Perhaps it is fitting on the occasion of my 50th college reunion to print the first half of an apologia pro vita sua that I was persuaded to get together for a book of reunion essays whose suggested titles were ". . . and Me."

Not surprisingly, I chose "Sports and Me," and herewith is the first half of it, the ringing conclusion to follow next week:

"I've been on the good news beat for a long while now, which is to say I write sports, and don't plan to give it up soon."

"The days when I worried about doing something responsible in life have long passed, though if I had gone that route Mary and I might now be able to afford those alumni voyages to 'The Cradle of Greek Civilization' or to 'The Islands of Eden' that now fill a large box in my corner office at The East Hampton (N.Y.) Star, where I am listed in the upper reaches of its masthead as 'Sports Editor.' "

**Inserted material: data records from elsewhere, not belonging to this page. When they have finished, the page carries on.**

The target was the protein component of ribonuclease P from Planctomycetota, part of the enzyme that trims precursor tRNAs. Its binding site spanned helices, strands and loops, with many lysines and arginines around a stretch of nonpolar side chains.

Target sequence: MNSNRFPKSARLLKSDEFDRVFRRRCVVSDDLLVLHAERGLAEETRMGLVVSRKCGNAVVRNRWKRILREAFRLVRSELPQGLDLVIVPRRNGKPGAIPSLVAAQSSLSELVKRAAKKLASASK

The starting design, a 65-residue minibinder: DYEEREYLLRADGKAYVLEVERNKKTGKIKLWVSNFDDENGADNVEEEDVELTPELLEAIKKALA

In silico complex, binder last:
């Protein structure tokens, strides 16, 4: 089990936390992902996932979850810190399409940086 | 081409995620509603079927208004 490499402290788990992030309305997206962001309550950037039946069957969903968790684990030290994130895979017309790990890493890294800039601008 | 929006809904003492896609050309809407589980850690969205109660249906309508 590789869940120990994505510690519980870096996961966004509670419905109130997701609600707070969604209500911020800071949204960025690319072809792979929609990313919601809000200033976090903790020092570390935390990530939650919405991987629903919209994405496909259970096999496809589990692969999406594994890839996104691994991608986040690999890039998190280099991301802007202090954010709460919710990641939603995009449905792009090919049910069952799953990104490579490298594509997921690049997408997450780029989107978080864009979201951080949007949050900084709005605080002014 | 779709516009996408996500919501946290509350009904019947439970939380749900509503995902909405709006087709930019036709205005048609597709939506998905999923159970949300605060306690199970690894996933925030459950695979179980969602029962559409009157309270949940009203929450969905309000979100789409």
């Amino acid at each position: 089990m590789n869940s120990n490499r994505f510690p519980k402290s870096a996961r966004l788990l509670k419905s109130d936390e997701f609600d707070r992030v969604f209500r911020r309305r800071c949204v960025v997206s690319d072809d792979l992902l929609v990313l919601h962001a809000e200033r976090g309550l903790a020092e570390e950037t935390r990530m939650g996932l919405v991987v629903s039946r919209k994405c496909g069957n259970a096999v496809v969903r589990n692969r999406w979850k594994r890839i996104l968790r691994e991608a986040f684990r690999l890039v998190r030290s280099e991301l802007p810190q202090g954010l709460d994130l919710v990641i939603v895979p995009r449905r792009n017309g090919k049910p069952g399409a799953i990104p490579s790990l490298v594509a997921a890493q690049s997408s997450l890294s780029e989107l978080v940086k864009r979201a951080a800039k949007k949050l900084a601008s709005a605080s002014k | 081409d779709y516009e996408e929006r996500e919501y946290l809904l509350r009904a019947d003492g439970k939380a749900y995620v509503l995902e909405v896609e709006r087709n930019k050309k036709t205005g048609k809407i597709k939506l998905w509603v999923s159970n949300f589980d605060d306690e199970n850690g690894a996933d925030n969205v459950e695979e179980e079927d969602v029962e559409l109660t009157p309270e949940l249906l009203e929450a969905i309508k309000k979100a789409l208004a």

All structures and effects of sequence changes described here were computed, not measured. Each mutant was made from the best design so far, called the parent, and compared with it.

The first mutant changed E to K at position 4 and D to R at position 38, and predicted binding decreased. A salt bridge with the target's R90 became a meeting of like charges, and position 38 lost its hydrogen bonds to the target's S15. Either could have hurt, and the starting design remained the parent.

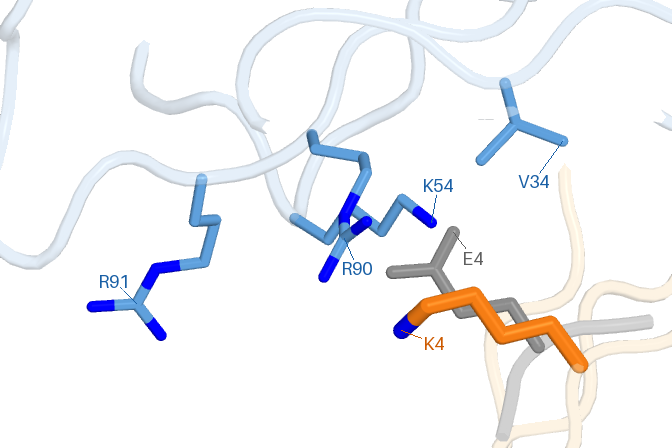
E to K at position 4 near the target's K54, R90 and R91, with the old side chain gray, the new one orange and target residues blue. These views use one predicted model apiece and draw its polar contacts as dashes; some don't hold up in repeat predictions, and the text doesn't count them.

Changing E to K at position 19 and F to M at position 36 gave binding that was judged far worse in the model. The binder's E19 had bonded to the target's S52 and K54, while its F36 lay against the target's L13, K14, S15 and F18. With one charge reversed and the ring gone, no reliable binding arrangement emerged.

"My voice mail message says that I'm either at a game, going to a game, or coming from one, and that is pretty much true, and if it isn't, 'I gotta go to a game' serves well as an exit line, rendered all the more credible by the camera bag hanging from my shoulder."

"The fact that very few here at the office know much about sports or much care can be a double-edged sword. On the one hand, I have a pretty free hand when it comes to my Latinate copy; on the other, I have to deal with such opaque questions as 'Who is Bob Beamon?' 'Who is Greg LeMond?' 'What's a bleeder?' 'What's in the paint?' That kind of thing."

"I tell them Bob Beamon only long-jumped 29-something feet once in Mexico City, that Greg LeMond came back from the near-dead to win the Tour de France, that a bleeder is not a ball that strikes an infielder with hemophilia, and that in the paint is the painted area between the foul line and the basket."

"And no, a 'double pump' is not a shoe, 'driving the lane in traffic' has nothing to do with rush hour, and 'a backdoor pass' is not a scatological term. Further, a home run is a home run. It is not, as one of my fellow editors once rephrased it, 'a home run hit.' No wonder I never win any press association prizes."

"But I don't care. I've got a good woman, true blue and witty, and I still like to get up in the morning, though, of course, I don't bound out of bed as I used to. My athletic days are pretty much over, though I take comfort in the company of athletes, men and women, boys and girls, and like taking photos of them, deriving joy from the at times sublime headiness of sport, a headiness I've known running and playing, of being in the moment when all within the realm of consciousness seemed, however briefly, perfect."